The infirm emperor is ousted

The end of Pinto da Costa’s reign as Porto president marked the beginning of a new era but by them, he already knew he had only few months to live, having being diagnosed with cancer a couple of years before. He still believed that he could stay in power up until his death, like any emperor of old. By doing that he helped tarnish even more his legacy, an undignified end for a figure that was fundamental for the club’s history as well as the history of Portuguese football itself.

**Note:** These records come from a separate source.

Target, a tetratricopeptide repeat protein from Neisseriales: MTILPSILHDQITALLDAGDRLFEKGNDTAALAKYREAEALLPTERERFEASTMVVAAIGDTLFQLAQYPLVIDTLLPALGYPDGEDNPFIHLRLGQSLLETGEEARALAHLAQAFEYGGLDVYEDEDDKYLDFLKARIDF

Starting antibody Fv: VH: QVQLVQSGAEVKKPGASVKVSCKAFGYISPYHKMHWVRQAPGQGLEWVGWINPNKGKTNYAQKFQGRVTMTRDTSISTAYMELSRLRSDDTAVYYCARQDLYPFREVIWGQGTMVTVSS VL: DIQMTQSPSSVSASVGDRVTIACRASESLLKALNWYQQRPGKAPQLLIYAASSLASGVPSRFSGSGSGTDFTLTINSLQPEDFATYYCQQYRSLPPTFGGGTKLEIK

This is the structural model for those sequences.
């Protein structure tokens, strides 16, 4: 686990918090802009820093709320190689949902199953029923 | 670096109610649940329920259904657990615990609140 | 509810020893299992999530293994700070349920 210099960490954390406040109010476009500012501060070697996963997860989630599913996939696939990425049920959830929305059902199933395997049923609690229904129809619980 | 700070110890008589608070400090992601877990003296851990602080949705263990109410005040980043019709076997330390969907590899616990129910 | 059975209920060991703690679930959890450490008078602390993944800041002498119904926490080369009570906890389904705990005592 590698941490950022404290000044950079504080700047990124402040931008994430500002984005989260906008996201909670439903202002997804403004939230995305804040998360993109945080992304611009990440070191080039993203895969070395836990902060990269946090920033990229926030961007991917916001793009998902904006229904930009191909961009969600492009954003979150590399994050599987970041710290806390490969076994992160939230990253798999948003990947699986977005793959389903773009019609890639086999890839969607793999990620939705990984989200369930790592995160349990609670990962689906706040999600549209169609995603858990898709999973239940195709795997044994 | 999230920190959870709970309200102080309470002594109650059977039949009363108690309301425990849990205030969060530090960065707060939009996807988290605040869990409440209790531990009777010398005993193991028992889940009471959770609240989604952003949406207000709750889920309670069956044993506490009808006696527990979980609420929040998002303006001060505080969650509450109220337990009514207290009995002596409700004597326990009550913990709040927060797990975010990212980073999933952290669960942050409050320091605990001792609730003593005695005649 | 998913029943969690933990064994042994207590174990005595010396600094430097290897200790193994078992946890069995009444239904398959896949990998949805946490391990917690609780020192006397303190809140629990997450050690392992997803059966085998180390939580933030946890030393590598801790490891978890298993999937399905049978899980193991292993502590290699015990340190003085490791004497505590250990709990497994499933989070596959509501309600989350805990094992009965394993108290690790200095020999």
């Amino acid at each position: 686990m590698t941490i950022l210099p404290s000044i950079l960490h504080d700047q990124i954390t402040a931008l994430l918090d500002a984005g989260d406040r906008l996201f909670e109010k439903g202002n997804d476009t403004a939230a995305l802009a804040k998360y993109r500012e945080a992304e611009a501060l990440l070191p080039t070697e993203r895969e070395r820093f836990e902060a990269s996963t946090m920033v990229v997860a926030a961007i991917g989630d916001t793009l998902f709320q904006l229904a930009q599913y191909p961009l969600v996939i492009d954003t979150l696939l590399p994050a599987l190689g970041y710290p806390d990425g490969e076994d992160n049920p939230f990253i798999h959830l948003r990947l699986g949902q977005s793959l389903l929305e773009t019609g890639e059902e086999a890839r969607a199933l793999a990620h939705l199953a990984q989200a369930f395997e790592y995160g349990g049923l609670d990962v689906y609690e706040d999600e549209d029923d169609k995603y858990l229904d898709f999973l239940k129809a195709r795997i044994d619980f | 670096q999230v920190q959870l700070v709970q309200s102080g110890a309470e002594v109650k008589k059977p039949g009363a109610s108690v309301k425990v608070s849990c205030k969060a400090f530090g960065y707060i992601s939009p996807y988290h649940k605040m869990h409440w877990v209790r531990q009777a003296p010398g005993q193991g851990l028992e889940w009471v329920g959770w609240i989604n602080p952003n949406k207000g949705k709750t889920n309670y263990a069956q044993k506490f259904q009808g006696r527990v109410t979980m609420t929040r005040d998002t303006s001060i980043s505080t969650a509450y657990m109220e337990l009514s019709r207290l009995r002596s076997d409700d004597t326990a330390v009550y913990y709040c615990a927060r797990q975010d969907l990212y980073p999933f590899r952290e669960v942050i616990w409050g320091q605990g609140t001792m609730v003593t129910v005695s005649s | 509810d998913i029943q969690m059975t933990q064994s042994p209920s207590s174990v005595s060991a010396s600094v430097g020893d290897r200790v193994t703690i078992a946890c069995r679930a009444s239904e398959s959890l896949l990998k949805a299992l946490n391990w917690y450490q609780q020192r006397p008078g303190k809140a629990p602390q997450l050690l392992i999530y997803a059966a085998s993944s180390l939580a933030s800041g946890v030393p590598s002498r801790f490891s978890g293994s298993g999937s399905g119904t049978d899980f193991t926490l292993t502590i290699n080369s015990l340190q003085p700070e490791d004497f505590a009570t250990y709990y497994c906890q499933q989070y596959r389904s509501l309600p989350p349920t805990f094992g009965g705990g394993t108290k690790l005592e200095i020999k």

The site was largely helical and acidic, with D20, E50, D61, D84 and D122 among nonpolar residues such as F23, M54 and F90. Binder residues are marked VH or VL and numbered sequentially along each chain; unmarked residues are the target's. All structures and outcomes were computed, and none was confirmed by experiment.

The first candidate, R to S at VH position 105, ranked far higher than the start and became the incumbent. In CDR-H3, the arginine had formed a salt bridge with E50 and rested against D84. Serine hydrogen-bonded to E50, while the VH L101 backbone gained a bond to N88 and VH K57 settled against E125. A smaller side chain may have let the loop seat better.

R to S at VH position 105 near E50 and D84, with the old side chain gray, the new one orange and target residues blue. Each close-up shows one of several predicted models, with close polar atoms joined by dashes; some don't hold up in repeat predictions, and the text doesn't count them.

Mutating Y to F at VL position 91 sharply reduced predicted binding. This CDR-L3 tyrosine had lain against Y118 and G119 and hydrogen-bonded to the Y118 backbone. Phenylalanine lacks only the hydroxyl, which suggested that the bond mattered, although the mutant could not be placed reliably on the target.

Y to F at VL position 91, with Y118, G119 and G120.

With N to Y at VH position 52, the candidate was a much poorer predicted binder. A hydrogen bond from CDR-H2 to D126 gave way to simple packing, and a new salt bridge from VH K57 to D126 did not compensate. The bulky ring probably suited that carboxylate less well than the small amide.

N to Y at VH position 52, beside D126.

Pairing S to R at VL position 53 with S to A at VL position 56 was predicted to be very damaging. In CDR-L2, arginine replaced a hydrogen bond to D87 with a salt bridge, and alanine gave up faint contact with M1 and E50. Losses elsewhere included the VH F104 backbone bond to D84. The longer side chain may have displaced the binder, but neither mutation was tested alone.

Looking retrospectively, there are clearly two different stages in Pinto da Costa’s life in football. The first up until 2004, throws the concept of a revolutionary, a man way ahead of his time, a leader who pioneered changes that helped Portuguese football to evolve at a different pace. He set up a school of thought as many presidents from different clubs, including his rivals, followed his example over the years. He knew what to do and how to do it to win and resuscitated a club that had been illustrious for many years but was on a low when he took the helm. By doing so, establishing a dynasty that lasted for almost half a century, he became with Eusébio the most important figure of Portuguese football by a mile.

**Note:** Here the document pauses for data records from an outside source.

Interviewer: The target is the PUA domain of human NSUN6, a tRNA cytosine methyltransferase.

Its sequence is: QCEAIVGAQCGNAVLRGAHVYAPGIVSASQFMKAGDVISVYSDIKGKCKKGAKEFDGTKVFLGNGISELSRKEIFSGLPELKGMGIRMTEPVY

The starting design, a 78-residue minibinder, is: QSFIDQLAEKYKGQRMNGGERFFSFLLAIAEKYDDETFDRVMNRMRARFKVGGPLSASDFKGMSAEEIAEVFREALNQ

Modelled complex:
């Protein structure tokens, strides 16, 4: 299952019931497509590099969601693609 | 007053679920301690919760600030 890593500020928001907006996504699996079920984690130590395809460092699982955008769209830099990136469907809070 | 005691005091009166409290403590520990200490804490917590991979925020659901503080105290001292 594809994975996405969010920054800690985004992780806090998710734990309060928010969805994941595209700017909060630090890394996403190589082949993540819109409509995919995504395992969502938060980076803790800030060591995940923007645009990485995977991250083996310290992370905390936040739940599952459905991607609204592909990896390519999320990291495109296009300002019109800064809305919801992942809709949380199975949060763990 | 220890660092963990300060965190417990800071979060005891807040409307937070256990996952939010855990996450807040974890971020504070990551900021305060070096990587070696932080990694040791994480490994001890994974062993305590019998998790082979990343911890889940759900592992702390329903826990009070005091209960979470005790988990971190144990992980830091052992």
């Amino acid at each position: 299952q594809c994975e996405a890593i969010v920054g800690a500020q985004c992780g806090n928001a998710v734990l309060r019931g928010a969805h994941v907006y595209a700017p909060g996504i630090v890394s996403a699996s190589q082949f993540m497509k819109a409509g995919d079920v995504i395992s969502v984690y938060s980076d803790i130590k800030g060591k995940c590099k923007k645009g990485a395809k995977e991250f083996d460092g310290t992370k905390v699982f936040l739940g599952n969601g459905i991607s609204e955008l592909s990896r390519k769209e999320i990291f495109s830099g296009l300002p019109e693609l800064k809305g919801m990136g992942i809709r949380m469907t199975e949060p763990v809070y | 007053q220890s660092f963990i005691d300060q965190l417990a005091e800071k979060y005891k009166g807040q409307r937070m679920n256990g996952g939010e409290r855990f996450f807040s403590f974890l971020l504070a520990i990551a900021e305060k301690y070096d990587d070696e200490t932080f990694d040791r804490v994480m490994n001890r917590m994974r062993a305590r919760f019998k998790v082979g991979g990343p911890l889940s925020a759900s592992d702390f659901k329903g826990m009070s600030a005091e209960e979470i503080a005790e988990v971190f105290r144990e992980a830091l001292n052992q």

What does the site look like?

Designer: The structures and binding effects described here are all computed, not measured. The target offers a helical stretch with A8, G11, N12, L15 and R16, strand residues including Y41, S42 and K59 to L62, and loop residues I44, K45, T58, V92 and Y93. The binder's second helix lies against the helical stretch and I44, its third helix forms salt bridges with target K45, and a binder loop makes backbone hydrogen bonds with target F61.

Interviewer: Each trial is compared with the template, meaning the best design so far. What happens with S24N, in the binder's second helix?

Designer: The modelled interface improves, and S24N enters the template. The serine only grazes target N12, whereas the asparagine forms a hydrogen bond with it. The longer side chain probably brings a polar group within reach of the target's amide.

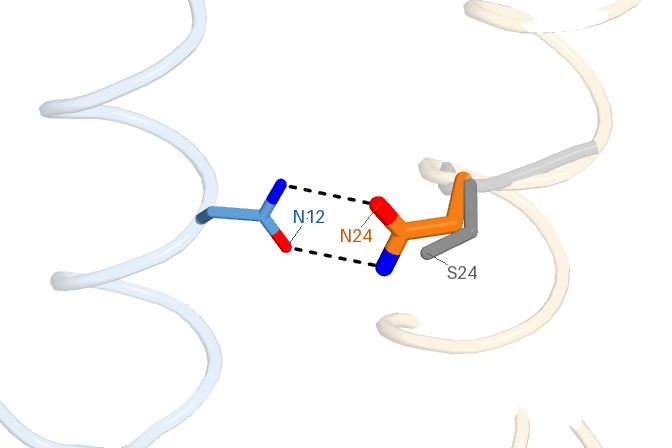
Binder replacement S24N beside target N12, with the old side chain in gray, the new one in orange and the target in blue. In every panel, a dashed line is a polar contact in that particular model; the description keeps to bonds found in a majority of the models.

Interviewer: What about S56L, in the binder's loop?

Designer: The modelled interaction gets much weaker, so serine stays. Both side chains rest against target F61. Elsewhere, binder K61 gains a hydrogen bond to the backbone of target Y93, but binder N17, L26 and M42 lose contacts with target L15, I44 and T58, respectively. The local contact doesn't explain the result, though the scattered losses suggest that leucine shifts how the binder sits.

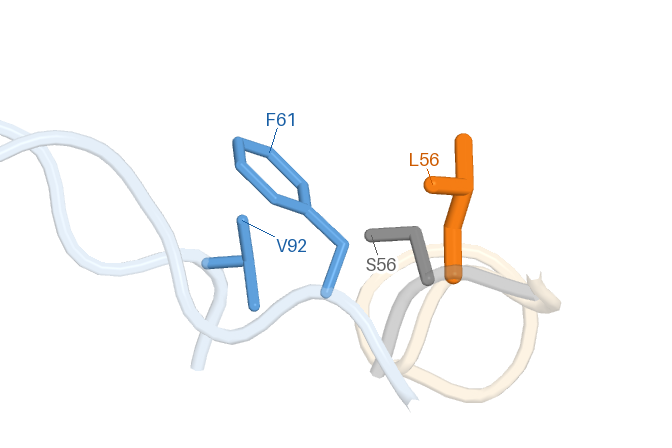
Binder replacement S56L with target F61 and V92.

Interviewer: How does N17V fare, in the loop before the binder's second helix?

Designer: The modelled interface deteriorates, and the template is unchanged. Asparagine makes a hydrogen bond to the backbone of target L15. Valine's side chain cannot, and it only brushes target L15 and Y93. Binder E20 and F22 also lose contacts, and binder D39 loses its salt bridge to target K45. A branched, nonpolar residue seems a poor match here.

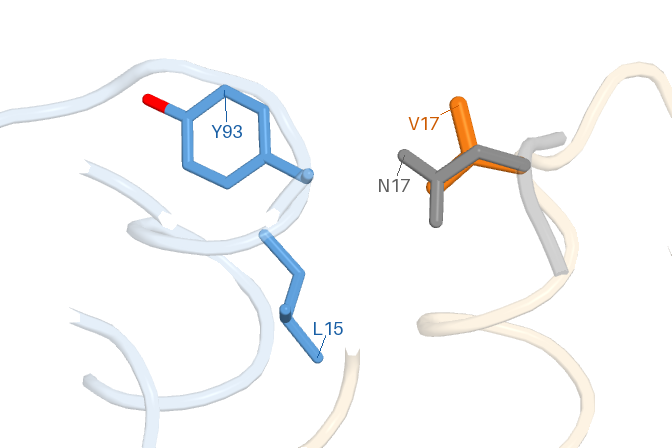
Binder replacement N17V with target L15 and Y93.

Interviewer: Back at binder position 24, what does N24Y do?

Yet, after 2004 and the Golden Whistle affair, a darker side came to life, not only with the accusations and the leaked tapes but with a change in how he embraced his tenure as president. The club entered a death spiral financially, parted ways with the very same concepts that had made them greats decades before and resembled more of a Latin American style dictatorship than anything else.

The man who took Porto to heaven also lowered them to hell. Only time will tell which version will last. Probably both, depending on what people are looking at, and where people are looking from.

What’s undeniable is the fact his influence changed Portuguese football profoundly and he will be forever remembered for that.